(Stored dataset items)

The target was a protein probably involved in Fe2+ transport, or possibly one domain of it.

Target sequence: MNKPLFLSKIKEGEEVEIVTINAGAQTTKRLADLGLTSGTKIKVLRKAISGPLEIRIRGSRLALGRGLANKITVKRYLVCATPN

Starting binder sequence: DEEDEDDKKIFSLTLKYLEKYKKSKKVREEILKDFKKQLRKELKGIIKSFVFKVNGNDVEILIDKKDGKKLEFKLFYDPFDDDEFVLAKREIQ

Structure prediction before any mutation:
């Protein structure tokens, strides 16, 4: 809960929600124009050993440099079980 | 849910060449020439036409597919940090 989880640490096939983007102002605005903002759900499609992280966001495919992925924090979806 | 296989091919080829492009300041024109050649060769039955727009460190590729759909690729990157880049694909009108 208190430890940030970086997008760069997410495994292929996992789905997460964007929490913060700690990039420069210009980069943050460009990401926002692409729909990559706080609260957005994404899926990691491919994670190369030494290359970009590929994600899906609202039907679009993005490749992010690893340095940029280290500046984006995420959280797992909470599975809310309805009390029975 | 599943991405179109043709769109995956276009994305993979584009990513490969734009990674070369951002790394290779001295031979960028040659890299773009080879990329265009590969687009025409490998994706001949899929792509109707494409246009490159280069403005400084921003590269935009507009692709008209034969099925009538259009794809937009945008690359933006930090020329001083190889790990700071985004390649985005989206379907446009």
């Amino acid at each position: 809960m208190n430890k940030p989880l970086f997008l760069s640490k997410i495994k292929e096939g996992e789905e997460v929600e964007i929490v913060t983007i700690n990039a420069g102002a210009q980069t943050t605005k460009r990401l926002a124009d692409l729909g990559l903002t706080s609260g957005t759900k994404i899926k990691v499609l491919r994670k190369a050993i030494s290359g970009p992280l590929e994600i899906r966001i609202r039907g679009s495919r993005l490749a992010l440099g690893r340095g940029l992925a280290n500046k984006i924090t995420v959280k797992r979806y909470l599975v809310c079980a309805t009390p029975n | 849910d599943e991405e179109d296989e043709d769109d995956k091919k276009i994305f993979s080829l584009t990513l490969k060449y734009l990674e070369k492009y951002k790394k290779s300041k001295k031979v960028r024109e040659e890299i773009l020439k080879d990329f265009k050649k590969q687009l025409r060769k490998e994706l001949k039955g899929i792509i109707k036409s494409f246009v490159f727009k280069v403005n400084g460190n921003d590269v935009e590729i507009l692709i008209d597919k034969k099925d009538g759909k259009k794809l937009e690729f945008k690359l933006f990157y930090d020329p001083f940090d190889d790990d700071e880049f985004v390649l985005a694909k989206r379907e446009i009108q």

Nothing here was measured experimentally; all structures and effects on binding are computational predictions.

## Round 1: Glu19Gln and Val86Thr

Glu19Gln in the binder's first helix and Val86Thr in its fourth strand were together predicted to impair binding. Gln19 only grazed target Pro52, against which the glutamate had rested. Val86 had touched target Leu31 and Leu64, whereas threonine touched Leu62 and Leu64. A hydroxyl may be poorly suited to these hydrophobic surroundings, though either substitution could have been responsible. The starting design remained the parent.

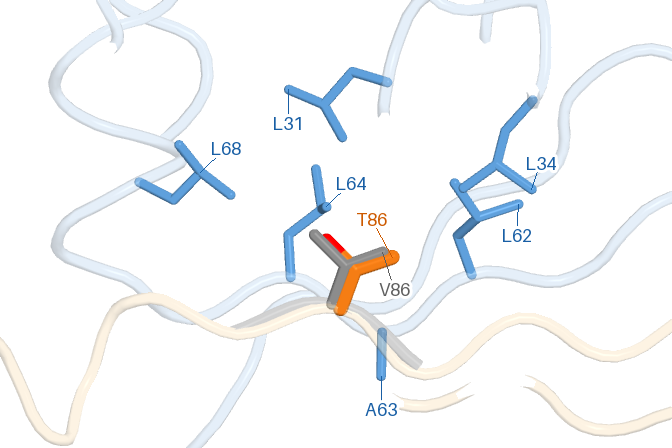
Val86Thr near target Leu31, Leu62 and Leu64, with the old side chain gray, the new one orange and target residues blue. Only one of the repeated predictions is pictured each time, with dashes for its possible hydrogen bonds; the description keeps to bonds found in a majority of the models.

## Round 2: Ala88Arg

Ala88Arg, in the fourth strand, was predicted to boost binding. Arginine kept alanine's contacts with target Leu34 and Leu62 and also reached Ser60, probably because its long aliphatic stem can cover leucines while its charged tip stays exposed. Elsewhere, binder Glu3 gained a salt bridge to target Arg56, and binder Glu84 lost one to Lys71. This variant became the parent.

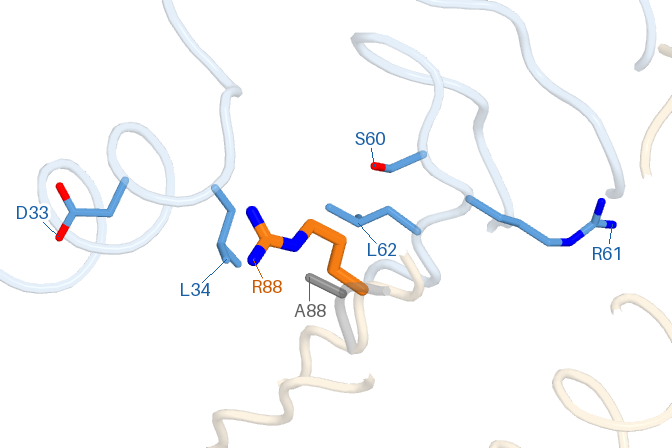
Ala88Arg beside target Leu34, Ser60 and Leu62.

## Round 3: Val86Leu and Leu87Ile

→ **Brief**: Return exactly the lines from the one with "Nothing here was" through the last line of the entries above, both ends included. No pictures may appear in the copy.

→ **Written solution**:
Nothing here was measured experimentally; all structures and effects on binding are computational predictions.

## Round 1: Glu19Gln and Val86Thr

Glu19Gln in the binder's first helix and Val86Thr in its fourth strand were together predicted to impair binding. Gln19 only grazed target Pro52, against which the glutamate had rested. Val86 had touched target Leu31 and Leu64, whereas threonine touched Leu62 and Leu64. A hydroxyl may be poorly suited to these hydrophobic surroundings, though either substitution could have been responsible. The starting design remained the parent.

Val86Thr near target Leu31, Leu62 and Leu64, with the old side chain gray, the new one orange and target residues blue. Only one of the repeated predictions is pictured each time, with dashes for its possible hydrogen bonds; the description keeps to bonds found in a majority of the models.

## Round 2: Ala88Arg

Ala88Arg, in the fourth strand, was predicted to boost binding. Arginine kept alanine's contacts with target Leu34 and Leu62 and also reached Ser60, probably because its long aliphatic stem can cover leucines while its charged tip stays exposed. Elsewhere, binder Glu3 gained a salt bridge to target Arg56, and binder Glu84 lost one to Lys71. This variant became the parent.

Ala88Arg beside target Leu34, Ser60 and Leu62.

## Round 3: Val86Leu and Leu87Ile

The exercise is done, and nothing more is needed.